Bollenbach Keine Extrakosten für die Eigentümer

Der Hochwasserschutz in Welschensteinach ist Thema im Ortschaftsrat gewesen.Foto: Störr Foto: Lahrer Zeitung

Die Hochwasserschutz-Maßnahmen in Welschensteinach werden aktuell durch Mitarbeiter des Haslacher Büros Wald und Corbe mit den Anwohnern abgestimmt. Bisher haben alle Eigentümer den geplanten Vorrichtungen zugestimmt.

Steinach. Ortsvorsteher Xaver Rockenstein blickte in der jüngsten Ortschaftsratssitzung zunächst auf das verheerende Hochwasser im Jahr 2008 zurück, das am Ende als 30-jährliches Ereignis eingestuft wurde. "Sehr früh hat sich herauskristallisiert, dass wegen der Ortslage Welschensteinachs nur lokale Einzelschutzmaßnahmen letztendlich finanzierbar und zielführend sein können", bilanzierte Rockenstein.

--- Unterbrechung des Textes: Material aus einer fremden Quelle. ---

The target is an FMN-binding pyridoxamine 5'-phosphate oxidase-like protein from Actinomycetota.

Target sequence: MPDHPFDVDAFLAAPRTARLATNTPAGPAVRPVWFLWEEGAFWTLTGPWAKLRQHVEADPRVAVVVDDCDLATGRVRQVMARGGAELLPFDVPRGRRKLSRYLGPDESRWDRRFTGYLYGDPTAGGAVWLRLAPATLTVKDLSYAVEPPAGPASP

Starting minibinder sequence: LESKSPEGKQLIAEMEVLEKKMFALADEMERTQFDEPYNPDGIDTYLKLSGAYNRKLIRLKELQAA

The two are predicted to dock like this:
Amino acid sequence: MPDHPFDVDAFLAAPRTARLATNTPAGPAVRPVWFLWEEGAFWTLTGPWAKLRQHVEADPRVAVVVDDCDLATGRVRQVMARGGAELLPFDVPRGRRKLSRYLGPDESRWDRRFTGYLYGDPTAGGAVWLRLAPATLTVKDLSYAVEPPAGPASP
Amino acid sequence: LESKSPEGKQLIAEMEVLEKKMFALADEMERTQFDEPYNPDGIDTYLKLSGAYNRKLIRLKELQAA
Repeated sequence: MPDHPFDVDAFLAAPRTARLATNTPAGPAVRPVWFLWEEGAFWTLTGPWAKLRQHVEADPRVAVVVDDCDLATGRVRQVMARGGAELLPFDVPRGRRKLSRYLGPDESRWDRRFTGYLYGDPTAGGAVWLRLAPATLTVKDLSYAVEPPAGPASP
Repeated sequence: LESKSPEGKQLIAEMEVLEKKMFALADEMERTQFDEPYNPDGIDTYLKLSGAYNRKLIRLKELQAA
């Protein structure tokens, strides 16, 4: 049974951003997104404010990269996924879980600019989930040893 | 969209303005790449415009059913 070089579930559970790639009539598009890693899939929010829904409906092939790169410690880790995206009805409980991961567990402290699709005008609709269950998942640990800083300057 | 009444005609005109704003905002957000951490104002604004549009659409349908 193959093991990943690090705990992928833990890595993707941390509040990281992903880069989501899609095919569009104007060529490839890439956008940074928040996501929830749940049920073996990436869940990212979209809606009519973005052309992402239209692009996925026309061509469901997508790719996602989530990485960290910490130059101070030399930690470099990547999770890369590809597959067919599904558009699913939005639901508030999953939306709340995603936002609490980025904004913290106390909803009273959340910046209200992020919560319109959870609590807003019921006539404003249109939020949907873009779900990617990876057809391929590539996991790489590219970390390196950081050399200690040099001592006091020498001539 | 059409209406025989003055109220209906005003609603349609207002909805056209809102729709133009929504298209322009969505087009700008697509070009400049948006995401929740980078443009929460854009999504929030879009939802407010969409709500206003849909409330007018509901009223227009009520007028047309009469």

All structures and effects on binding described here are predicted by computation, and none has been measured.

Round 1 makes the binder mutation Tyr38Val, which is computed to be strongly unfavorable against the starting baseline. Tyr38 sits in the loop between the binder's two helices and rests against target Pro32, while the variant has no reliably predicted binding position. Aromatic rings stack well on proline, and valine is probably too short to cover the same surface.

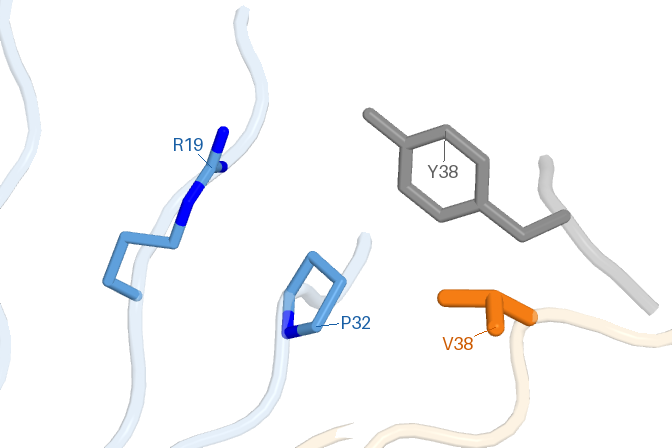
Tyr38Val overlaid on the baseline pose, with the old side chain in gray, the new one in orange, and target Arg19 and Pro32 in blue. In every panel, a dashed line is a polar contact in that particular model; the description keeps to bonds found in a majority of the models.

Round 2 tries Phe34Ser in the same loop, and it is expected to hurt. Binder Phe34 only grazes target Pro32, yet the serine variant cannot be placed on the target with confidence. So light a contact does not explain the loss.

Nachdem das Steinacher Rückhaltebecken offiziell in Betrieb genommen wurde, könnten nun die Maßnahmen oberhalb des Gewässerlaufs beginnen. Die erste Begehung habe 2019 durch die Mitarbeiter des Fachbüros stattgefunden, der Bedarf sei ermittelt und durch den Gemeinderat sowie die Förderstelle im RP genehmigt worden.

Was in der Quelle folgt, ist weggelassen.